The problem
A single number is required: how many lines in the data below contain "blue".

Task material
────────

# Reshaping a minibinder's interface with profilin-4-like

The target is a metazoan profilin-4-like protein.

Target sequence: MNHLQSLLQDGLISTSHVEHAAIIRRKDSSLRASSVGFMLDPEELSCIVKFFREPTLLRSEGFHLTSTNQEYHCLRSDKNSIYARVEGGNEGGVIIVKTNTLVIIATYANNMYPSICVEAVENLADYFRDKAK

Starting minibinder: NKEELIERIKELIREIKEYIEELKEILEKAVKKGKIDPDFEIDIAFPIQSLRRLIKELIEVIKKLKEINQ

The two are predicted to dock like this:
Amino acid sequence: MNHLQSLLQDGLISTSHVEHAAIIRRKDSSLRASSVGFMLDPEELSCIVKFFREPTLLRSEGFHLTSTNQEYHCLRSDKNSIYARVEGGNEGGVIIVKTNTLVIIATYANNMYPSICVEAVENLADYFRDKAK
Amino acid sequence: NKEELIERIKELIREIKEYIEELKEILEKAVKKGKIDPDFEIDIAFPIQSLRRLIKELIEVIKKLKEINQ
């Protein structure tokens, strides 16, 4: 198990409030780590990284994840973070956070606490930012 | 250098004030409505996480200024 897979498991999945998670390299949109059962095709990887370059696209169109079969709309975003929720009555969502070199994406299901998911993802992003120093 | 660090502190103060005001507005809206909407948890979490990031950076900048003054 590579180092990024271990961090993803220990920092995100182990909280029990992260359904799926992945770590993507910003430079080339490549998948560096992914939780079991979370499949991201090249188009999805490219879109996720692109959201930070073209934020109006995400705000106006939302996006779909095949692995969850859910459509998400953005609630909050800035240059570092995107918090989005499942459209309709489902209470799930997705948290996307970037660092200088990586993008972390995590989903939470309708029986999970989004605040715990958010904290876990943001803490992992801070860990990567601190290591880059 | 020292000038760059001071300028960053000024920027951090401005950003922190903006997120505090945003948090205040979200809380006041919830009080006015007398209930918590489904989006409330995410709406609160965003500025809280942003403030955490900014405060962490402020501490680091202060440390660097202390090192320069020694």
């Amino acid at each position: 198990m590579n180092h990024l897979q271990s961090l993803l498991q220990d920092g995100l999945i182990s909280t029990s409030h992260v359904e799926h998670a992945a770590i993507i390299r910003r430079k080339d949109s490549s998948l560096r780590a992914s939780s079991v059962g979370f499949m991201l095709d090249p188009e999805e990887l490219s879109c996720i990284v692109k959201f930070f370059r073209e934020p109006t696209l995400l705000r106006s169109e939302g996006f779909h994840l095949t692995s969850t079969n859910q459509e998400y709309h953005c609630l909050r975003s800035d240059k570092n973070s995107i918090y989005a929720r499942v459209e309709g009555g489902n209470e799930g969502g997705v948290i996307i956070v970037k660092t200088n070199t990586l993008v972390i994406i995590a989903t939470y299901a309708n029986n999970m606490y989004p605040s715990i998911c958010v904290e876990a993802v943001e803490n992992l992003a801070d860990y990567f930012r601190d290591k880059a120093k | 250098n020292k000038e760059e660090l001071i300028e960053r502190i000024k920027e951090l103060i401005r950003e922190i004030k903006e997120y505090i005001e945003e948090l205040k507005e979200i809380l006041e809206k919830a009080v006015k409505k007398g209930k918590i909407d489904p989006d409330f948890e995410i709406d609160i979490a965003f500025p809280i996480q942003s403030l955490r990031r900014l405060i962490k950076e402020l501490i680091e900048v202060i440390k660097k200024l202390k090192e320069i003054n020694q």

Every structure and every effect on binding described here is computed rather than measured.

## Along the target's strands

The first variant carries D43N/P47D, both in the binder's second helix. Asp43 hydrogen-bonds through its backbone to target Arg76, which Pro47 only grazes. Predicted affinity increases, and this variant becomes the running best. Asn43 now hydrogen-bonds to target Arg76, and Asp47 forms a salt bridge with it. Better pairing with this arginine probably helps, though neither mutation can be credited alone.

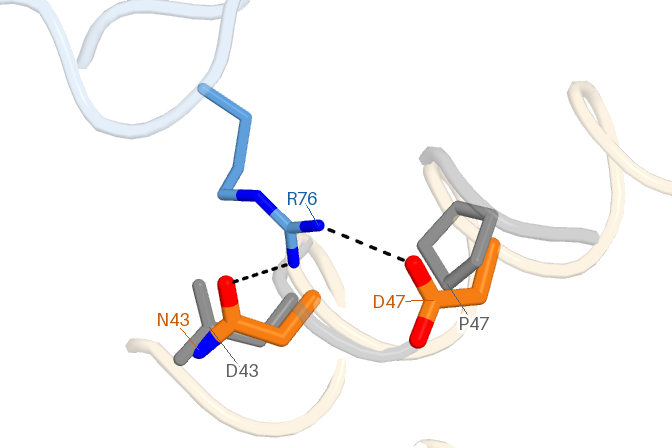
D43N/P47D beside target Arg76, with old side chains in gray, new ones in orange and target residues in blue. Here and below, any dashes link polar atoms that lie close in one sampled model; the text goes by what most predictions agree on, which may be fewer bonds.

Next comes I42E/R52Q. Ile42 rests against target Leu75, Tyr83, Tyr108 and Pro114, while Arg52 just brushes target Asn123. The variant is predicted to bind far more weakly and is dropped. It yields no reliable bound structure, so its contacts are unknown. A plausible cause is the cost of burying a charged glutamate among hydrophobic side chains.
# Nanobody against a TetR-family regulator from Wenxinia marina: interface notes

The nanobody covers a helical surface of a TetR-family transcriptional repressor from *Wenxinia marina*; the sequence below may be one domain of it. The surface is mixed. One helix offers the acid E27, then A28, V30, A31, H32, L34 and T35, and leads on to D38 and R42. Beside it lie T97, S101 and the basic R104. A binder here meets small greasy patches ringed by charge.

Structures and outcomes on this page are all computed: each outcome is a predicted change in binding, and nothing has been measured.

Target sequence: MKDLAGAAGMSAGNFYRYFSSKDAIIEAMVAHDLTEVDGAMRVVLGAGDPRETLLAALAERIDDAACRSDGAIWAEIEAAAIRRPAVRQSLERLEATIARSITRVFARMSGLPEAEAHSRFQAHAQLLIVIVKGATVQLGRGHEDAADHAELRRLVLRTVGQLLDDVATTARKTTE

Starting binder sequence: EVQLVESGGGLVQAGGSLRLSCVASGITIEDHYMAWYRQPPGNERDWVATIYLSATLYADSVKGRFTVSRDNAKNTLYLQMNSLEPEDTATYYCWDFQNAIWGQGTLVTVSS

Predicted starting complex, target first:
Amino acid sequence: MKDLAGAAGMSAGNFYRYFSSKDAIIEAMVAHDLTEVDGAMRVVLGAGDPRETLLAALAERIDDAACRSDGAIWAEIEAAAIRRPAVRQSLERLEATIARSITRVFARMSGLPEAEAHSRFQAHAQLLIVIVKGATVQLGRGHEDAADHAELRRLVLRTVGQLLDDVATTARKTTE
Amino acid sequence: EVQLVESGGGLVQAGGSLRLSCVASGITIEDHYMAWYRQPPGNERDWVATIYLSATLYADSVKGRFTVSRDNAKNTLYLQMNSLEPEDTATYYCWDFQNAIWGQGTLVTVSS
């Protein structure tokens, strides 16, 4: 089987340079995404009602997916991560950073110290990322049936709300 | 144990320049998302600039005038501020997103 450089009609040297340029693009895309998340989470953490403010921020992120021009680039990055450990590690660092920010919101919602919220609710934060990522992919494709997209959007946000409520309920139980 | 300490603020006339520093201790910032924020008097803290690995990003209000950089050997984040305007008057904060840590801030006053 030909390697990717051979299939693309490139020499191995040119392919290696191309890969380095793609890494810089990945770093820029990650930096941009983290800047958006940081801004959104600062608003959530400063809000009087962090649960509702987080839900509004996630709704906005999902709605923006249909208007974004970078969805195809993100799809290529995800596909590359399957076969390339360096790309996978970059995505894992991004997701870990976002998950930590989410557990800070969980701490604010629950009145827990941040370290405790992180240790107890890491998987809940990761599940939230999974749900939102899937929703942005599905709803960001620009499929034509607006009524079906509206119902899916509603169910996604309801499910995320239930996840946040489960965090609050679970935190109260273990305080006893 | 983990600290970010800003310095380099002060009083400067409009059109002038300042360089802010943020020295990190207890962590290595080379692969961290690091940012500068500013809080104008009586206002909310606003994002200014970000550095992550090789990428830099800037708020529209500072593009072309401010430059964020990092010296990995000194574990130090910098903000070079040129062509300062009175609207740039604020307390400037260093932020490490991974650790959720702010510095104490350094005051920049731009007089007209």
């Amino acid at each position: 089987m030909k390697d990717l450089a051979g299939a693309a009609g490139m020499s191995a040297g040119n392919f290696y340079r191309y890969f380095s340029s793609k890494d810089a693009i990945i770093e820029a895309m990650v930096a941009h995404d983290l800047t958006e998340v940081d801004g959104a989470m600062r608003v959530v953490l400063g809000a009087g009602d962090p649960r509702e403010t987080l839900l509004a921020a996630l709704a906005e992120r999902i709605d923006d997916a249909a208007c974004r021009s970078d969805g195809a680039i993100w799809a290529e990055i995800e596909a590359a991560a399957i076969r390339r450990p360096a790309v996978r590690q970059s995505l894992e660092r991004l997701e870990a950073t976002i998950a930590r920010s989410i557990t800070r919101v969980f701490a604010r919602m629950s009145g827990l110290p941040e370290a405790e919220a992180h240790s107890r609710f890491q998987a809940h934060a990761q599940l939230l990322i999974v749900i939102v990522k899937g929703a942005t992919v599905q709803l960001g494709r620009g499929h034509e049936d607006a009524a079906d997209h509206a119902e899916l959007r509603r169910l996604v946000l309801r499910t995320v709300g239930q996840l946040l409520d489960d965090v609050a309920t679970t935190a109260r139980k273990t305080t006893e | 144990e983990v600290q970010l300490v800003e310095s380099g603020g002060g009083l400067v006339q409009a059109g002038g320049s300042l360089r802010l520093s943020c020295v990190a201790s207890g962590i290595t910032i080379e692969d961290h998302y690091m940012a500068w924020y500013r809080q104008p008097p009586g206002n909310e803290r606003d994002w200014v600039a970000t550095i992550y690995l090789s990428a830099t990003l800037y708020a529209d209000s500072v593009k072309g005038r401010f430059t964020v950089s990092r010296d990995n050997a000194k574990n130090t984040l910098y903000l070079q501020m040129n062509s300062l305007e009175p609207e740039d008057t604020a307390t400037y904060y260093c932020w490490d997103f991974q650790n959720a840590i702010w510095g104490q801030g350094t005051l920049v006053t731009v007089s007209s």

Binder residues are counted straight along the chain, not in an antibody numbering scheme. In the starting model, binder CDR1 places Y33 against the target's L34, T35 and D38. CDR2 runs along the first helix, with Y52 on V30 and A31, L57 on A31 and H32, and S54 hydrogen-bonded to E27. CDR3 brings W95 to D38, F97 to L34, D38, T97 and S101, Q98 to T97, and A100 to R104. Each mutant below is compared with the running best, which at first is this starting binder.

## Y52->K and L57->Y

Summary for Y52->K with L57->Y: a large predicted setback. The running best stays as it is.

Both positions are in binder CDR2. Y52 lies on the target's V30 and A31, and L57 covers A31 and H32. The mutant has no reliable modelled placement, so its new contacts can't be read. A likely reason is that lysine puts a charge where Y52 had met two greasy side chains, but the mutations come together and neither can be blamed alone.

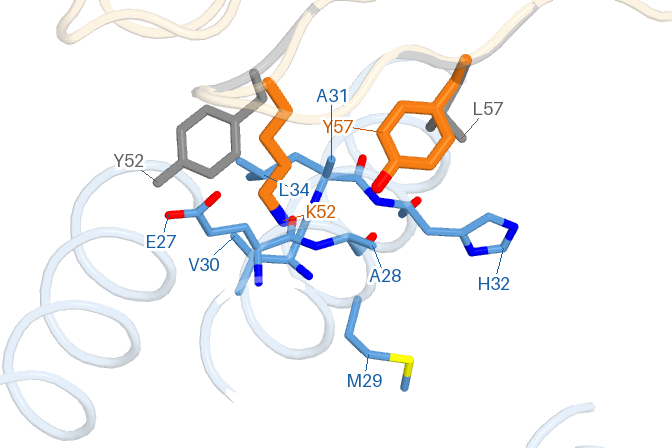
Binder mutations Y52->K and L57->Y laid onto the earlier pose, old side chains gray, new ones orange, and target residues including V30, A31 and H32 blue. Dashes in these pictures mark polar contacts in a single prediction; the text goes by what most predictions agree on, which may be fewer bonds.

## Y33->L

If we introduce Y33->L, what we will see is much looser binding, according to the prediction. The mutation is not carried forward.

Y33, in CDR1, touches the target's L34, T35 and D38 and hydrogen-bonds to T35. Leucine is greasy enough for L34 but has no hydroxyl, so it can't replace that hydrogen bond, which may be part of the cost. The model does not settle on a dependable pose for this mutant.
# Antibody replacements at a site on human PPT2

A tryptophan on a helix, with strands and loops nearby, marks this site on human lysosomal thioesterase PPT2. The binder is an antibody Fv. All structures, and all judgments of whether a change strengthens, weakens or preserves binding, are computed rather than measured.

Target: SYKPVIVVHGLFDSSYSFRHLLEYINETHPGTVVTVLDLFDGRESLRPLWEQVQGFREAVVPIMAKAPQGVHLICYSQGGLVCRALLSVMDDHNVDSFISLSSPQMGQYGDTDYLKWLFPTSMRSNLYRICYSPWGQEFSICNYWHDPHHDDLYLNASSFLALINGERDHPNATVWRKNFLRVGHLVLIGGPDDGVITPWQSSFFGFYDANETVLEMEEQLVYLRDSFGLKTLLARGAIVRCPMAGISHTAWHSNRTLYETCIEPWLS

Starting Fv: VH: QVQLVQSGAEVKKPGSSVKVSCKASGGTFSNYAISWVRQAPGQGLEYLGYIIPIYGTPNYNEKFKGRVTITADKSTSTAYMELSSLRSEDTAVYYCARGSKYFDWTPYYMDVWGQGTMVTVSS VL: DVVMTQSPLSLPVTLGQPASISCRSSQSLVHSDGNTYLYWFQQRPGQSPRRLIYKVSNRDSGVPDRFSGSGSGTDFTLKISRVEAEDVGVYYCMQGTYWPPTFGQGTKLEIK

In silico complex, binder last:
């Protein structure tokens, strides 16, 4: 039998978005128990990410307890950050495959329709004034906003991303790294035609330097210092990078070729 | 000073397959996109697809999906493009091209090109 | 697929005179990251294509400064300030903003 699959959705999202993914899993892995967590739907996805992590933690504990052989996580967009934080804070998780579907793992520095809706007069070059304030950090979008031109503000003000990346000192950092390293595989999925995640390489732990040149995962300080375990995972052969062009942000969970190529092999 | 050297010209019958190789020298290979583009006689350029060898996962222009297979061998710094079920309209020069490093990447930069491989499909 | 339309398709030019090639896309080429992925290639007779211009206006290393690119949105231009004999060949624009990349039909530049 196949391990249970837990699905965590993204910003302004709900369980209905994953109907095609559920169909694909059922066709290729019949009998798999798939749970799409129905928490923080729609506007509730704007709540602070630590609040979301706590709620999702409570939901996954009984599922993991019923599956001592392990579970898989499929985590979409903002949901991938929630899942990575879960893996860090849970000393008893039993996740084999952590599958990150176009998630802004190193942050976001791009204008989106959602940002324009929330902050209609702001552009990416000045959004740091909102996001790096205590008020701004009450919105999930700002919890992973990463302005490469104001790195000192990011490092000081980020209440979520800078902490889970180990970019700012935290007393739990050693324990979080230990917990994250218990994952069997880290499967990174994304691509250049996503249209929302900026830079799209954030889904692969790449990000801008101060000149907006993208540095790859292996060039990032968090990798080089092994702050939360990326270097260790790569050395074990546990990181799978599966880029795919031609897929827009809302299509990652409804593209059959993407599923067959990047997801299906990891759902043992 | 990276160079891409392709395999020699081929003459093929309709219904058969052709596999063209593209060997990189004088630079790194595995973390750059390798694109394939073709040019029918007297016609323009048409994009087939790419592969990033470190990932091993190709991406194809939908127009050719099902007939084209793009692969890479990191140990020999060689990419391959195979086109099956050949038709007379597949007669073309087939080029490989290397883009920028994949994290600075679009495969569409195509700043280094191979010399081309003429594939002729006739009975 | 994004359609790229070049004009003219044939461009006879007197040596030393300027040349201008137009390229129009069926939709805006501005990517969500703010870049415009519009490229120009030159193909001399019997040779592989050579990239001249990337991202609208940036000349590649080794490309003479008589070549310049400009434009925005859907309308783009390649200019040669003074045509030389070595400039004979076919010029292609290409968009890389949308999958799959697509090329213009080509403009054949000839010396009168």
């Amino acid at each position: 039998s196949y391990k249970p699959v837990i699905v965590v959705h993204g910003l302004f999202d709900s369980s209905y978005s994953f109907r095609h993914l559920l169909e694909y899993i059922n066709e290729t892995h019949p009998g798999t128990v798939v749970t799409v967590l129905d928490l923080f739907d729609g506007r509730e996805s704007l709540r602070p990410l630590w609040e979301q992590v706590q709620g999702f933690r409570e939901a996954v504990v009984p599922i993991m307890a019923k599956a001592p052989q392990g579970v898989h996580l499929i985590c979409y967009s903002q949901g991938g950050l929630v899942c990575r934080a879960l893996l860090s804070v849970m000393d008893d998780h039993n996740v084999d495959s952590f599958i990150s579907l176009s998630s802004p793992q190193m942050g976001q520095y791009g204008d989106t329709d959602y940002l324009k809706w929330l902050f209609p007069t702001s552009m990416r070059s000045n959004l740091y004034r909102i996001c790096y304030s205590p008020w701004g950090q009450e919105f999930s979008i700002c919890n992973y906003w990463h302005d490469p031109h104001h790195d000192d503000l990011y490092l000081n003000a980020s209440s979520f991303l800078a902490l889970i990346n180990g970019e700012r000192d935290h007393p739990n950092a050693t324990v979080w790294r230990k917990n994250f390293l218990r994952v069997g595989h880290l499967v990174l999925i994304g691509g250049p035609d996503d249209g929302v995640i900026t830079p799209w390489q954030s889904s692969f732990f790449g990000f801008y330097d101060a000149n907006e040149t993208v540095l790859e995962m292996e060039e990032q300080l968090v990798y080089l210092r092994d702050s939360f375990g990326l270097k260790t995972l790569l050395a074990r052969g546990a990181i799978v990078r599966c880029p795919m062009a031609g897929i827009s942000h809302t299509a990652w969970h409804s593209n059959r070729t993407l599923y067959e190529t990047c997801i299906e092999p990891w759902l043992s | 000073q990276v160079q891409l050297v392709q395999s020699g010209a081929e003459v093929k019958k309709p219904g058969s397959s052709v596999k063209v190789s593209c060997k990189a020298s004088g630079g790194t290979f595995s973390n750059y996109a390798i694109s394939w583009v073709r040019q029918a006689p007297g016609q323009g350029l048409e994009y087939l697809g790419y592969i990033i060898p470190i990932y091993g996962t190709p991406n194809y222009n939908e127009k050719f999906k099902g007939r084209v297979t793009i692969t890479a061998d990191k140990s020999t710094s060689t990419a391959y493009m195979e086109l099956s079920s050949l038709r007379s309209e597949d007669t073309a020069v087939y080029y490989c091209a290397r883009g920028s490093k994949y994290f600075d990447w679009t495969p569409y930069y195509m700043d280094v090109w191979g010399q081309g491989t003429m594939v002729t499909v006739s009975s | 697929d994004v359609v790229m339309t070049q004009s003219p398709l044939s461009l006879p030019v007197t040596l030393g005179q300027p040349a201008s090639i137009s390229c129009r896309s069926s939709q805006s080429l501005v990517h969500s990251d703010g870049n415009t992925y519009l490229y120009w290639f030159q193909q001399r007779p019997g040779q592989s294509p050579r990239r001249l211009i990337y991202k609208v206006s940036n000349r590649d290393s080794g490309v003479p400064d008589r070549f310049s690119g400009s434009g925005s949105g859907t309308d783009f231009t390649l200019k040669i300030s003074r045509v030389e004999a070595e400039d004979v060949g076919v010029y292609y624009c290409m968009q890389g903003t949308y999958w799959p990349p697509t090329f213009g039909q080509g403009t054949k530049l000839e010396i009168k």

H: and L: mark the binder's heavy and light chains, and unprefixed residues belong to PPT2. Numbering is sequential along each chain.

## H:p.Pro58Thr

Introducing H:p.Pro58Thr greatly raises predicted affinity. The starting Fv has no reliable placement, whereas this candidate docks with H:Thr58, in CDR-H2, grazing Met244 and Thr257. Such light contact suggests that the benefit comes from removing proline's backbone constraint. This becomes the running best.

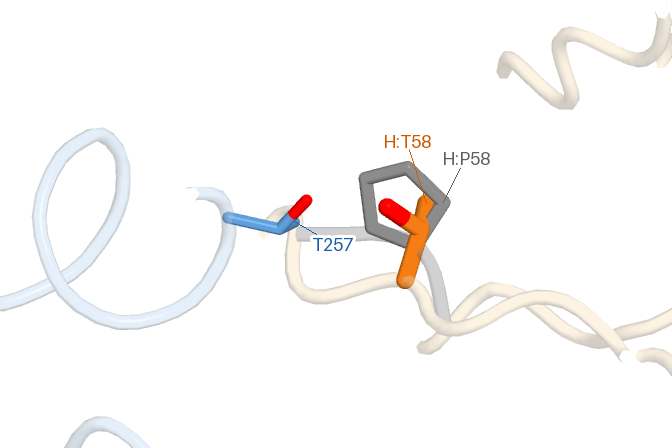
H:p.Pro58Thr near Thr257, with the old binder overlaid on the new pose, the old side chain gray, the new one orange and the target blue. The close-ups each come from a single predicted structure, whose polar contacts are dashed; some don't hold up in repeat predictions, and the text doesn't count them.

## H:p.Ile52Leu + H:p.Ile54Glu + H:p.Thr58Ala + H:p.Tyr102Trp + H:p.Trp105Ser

────────

Reply to the task
3